Material for the task:

══════════════════════════════

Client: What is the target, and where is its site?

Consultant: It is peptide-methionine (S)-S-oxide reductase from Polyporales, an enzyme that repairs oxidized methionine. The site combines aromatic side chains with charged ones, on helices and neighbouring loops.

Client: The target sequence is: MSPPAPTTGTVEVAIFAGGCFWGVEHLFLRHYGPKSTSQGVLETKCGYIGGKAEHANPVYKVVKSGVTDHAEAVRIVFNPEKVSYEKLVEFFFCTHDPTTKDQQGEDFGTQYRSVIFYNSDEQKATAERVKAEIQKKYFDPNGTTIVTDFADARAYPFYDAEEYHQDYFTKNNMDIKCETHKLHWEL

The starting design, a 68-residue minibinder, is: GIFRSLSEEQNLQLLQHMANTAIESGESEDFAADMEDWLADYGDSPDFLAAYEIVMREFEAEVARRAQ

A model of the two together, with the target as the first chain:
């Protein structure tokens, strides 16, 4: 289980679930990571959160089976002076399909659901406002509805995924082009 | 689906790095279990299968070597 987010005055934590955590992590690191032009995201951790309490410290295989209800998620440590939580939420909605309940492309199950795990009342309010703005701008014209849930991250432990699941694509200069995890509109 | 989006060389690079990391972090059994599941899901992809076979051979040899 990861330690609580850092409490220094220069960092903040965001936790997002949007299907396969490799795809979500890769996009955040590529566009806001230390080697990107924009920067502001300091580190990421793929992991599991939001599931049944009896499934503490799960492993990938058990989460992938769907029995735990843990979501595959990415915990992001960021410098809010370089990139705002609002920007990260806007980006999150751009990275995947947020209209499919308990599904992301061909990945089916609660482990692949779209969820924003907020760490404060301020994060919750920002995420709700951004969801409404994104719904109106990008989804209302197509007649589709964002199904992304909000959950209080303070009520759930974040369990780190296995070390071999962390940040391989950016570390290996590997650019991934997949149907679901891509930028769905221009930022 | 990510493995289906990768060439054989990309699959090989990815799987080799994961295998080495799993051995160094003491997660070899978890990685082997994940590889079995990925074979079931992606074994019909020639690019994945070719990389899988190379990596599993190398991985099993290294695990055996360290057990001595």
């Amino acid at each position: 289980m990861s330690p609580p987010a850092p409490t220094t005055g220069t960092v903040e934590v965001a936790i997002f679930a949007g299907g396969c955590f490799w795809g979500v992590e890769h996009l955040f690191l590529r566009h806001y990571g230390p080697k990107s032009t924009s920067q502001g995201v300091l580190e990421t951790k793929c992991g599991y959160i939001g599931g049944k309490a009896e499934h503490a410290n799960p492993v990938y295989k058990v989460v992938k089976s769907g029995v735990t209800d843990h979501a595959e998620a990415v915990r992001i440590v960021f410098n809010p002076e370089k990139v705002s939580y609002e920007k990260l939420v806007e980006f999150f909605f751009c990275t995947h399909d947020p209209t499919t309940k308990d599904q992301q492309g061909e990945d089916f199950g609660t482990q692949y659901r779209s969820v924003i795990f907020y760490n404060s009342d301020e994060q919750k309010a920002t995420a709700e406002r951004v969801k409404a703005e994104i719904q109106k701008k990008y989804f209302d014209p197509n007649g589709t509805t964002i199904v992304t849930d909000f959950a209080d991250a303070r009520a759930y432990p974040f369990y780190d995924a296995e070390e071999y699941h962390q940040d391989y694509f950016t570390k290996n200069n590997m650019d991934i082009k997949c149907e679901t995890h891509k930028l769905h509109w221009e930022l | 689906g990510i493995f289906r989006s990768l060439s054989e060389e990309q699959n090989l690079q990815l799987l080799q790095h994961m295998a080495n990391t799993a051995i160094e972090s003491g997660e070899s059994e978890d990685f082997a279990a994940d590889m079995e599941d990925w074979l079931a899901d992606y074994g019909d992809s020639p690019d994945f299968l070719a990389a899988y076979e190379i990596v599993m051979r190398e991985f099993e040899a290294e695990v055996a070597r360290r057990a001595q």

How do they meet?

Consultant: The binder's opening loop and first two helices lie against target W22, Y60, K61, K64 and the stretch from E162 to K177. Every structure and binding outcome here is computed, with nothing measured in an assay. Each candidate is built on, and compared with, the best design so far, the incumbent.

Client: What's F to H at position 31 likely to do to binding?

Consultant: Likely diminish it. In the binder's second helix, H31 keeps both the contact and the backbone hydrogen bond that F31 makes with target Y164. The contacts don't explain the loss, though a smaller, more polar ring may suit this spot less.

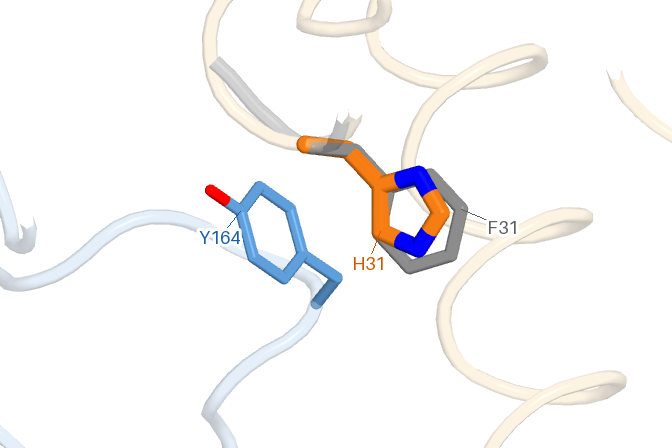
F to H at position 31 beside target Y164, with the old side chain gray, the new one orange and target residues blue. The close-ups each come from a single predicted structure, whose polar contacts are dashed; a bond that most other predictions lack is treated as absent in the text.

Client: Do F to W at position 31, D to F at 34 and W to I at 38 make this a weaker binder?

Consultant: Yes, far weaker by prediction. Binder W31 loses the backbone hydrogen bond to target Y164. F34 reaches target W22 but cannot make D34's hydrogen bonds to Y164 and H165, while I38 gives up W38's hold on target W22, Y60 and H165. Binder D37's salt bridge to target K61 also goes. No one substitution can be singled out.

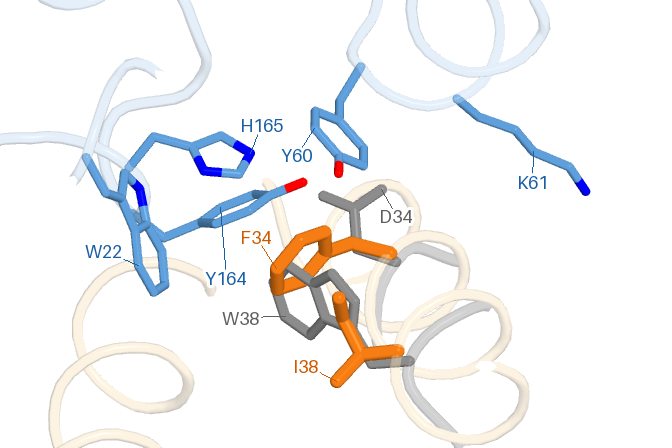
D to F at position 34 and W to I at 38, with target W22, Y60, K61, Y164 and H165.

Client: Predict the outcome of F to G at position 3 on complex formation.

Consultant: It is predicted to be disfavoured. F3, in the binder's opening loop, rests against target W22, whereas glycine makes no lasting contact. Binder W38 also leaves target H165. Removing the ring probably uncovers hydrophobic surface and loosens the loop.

══════════════════════════════

Assignment:
The required answer is the run of lines above, starting at the line with "D to F at position" and ending at the line with "Client: Predict the", reproduced exactly with both ends.

Result of this task:
D to F at position 34 and W to I at 38, with target W22, Y60, K61, Y164 and H165.

Client: Predict the outcome of F to G at position 3 on complex formation.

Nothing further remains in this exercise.